7. Department of General and Gastroenterological Surgery, Toho University Omori Medical Center, Tokyo 143-8541, Japan

8. Department of Gastroenterology, Aichi Medical University School of Medicine, Nagakute 480-1155, Japan

9. Department of Surgery, Tokyo Metropolitan Tama Medical Center, Tokyo 189-8511, Japan

10. Department of Coloproctology, Aizu Medical Center, Fukushima Medical University, Fukushima 969-3482, Japan

11. Division of Surgery, Gastrointestinal Center, Yokohama Shin-Midori General Hospital, Kanagawa 226-0025, Japan

12. Department of Surgery, Institute of Gastroenterology, Tokyo Women’s Medical University, Tokyo 162-8666, Japan

13. Department of Gastroenterology, Tokyo-West Tokushukai Hospital, Tokyo 196-0003, Japan

14. Department of Gastroenterology and Hepatology, Kurashiki Central Hospital, Okayama 710-0052, Japan

15. Department of Gastroenterological Surgery, Nippon Medical School Chibahokusoh Hospital, Chiba 270-1694, Japan

16. Department of Gastroenterology, National Hospital Organization Disaster Medical Center, Tokyo 190-0014, Japan

Abstract

Background: Recently, there has been a significant increase in the utilization of self-expandable metallic stents (SEMSs) for treating malignant colorectal obstructions through colorectal stenting. The mechanical properties of SEMSs are usually considered to affect clinical outcomes of patients with malignant colorectal obstructions. Methods: This single-arm, prospective, multicenter study of SEMS with a lower axial force and high axial force zero-border included 200 patients with malignant colorectal obstruction. Technical and clinical success, stent patency, and adverse events associated with SEMS placement were evaluated. Results: One patient was excluded, and 199 patients were evaluated. The treatment intent was bridge-to-surgery in 129 and palliation in 70 patients. Technical and clinical success rates were 99.5% and 97.0%, respectively. The percentage of the ColoRectal Obstruction Scoring System scores of 3 or higher improved significantly from 19.2% before placement to 93.9% after placement.
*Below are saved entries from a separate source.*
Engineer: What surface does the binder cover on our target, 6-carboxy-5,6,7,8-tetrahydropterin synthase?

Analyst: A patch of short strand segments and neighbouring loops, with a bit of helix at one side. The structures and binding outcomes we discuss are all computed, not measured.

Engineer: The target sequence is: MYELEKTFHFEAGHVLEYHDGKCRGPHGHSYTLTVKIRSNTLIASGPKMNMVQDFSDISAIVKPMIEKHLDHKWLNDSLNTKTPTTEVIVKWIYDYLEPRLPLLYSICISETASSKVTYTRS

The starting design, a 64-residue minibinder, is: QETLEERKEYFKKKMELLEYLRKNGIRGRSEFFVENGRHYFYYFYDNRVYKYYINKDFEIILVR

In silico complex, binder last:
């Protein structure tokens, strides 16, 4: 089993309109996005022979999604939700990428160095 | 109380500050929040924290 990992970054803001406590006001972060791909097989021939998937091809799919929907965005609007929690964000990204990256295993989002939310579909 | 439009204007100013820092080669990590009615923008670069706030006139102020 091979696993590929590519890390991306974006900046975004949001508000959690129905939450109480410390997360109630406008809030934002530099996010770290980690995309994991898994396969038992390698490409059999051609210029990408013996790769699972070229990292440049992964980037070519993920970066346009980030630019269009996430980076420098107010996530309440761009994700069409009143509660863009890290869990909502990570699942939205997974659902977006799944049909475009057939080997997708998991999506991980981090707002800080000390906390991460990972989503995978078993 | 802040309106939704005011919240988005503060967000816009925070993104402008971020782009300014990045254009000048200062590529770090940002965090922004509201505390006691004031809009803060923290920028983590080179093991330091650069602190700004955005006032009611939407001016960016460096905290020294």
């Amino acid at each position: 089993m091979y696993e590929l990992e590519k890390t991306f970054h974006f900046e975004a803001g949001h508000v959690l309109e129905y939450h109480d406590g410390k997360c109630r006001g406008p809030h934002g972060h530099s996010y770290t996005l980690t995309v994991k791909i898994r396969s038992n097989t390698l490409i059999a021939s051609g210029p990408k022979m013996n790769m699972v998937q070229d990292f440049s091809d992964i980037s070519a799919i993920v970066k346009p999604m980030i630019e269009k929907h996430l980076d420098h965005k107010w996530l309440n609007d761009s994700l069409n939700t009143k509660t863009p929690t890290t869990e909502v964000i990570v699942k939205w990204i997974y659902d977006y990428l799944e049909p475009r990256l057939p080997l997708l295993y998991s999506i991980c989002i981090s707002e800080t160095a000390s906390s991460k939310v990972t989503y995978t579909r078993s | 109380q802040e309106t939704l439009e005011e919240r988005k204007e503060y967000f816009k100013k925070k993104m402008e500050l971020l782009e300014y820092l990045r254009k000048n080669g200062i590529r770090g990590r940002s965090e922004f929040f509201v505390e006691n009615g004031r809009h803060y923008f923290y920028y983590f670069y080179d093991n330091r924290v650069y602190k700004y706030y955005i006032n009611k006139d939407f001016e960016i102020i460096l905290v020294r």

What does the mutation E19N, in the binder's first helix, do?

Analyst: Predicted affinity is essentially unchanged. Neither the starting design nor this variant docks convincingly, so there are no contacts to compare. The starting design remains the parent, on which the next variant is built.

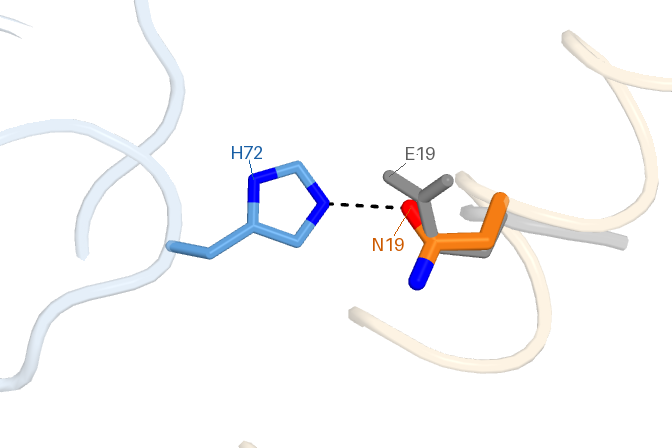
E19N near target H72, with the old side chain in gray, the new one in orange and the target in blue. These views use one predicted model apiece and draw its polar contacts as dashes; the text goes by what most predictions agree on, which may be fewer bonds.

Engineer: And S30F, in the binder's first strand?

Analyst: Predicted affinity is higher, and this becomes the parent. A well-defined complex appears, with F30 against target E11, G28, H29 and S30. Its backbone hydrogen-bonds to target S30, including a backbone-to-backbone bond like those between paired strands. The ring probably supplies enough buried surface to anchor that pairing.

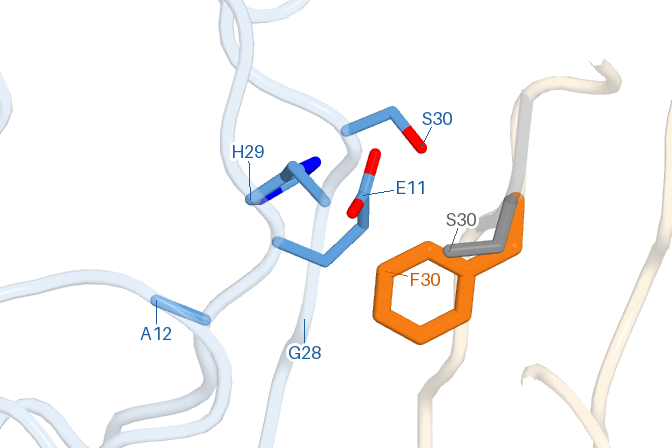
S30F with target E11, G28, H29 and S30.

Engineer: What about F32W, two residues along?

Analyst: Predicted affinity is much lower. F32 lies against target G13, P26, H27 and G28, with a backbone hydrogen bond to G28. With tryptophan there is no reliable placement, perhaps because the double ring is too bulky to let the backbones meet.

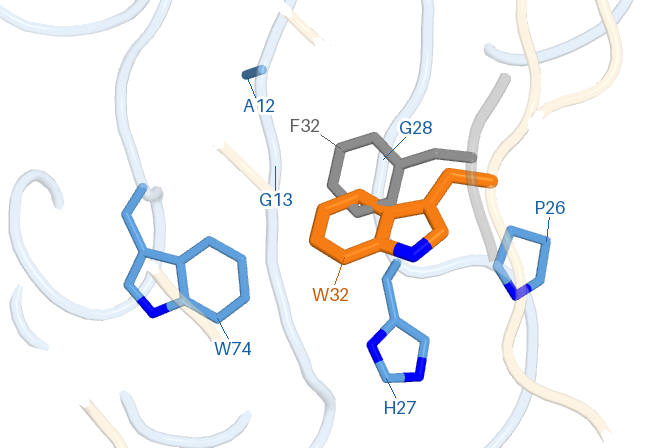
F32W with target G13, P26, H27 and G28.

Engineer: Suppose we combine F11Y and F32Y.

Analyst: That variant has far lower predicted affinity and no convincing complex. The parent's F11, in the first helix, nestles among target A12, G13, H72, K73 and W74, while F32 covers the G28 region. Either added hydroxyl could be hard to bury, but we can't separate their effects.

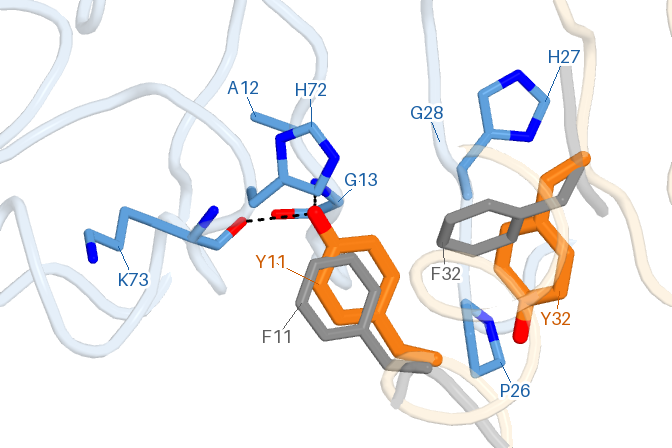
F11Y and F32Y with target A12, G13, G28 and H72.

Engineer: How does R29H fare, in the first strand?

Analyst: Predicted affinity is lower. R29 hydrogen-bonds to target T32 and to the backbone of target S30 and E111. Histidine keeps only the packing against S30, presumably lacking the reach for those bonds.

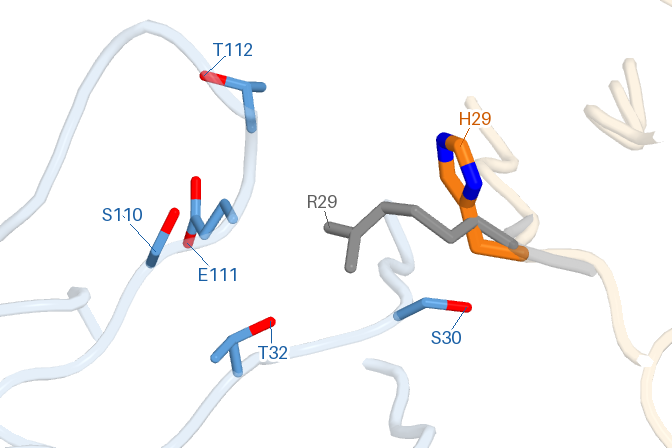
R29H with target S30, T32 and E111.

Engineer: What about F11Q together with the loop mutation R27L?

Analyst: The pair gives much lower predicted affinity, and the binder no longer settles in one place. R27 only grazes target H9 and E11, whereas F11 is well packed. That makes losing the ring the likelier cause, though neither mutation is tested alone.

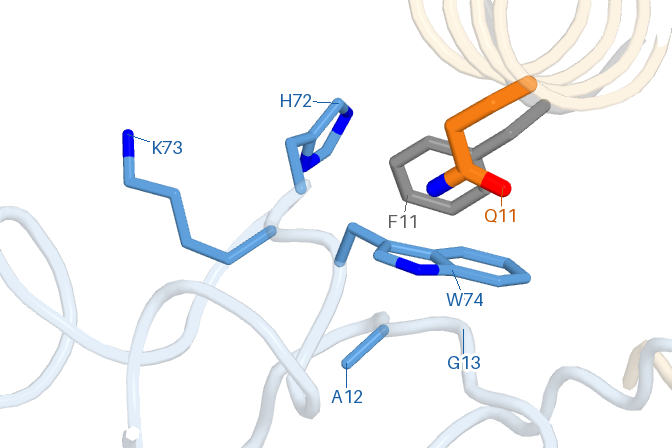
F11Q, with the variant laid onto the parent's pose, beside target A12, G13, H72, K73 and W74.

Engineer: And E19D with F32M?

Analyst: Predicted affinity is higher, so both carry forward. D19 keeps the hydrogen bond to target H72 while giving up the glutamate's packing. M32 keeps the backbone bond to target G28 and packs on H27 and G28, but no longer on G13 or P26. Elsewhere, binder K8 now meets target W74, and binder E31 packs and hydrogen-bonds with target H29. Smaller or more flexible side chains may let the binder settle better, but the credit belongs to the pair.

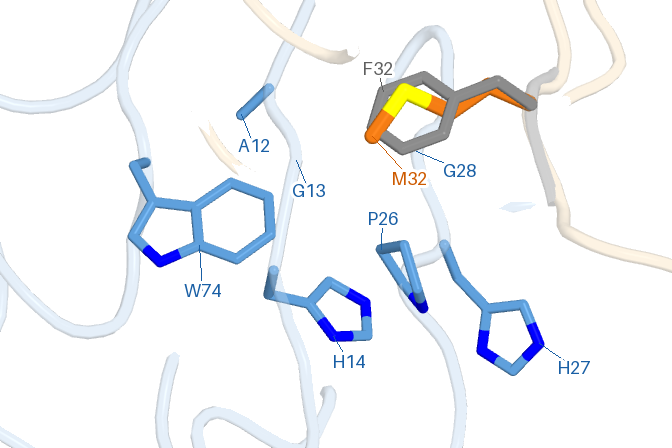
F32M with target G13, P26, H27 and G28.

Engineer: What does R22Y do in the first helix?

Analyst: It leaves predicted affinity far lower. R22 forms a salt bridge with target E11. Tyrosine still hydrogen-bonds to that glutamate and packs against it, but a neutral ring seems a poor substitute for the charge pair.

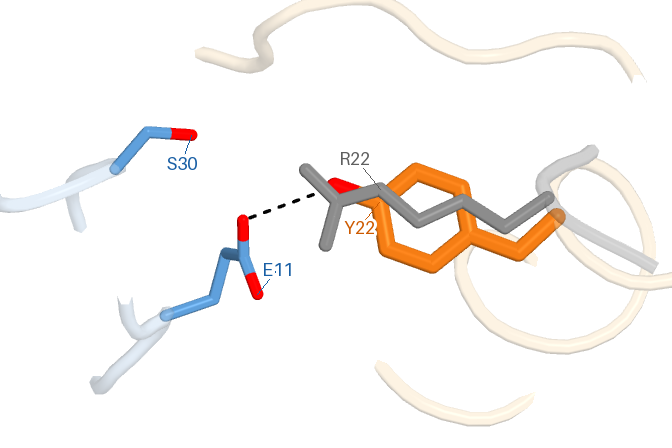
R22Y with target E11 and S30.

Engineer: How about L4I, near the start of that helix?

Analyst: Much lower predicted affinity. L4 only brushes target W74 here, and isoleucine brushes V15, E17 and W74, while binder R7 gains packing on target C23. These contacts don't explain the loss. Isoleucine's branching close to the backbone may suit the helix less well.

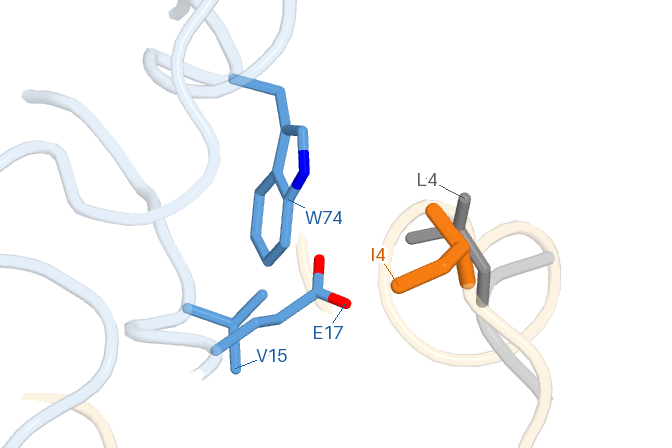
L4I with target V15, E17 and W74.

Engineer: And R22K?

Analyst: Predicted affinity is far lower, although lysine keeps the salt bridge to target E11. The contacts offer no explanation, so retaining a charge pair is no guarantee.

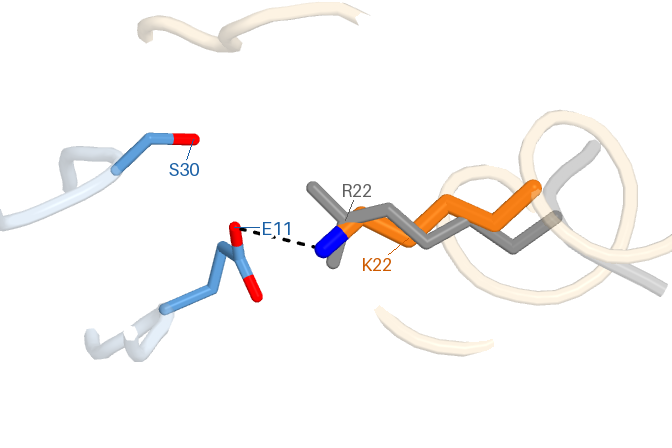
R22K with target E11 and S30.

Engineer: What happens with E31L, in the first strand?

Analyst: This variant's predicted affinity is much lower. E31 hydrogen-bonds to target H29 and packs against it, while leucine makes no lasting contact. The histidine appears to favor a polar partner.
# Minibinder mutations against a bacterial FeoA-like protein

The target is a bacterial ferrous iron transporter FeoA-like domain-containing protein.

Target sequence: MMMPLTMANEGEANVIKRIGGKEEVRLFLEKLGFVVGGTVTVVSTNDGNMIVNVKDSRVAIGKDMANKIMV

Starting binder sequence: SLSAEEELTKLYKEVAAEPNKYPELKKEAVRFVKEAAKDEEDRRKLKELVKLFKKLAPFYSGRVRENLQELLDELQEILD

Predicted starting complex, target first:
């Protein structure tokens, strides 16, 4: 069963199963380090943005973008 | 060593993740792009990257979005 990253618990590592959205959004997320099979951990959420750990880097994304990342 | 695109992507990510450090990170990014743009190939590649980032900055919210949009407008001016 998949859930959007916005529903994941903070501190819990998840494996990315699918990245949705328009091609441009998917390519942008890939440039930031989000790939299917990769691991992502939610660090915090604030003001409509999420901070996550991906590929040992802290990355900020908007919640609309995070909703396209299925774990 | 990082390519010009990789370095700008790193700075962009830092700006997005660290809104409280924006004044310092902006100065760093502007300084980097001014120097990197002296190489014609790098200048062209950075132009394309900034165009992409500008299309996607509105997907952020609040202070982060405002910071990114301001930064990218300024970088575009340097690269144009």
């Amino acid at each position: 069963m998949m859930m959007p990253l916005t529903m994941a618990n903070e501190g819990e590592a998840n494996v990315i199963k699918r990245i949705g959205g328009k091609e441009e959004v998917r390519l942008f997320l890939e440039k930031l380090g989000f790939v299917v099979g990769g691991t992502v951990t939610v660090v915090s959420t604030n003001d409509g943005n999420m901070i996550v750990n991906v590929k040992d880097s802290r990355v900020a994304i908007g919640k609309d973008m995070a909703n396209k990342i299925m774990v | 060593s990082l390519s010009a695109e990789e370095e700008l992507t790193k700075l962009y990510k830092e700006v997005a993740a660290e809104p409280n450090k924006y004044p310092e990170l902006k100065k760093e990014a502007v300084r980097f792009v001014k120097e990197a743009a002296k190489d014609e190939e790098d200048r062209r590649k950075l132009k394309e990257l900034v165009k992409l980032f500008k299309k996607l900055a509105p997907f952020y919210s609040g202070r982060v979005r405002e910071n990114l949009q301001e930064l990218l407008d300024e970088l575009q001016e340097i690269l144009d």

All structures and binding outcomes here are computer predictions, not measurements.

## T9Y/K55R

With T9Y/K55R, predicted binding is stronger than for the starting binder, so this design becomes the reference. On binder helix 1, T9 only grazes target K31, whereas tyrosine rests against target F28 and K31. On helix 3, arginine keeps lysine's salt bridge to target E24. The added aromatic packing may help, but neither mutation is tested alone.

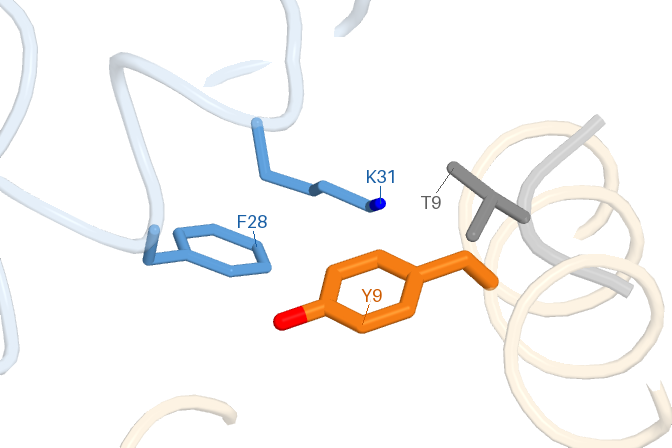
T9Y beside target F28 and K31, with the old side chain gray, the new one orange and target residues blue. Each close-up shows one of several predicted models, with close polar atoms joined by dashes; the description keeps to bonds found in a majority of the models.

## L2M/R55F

Clinical success was not achieved in five patients due to insufficient stent expansion in four patients and stent occlusion in one patient. Only one patient underwent emergency surgery for perforation of the proximal colon, far from where the stent was placed; the rescue procedure was not performed, despite no improvement in proximal dilatation due to insufficient stent expansion. Among the palliation cohort, 15 patients received chemotherapy, including molecular-targeted agents such as bevacizumab. There were no fatal cases related to stent placement. Conclusions: For management of malignant colorectal obstruction, this newly developed SEMS with low axial force and a high axial force zero-border showed high technical and clinical success rates, and an extremely low perforation rate (0.5%).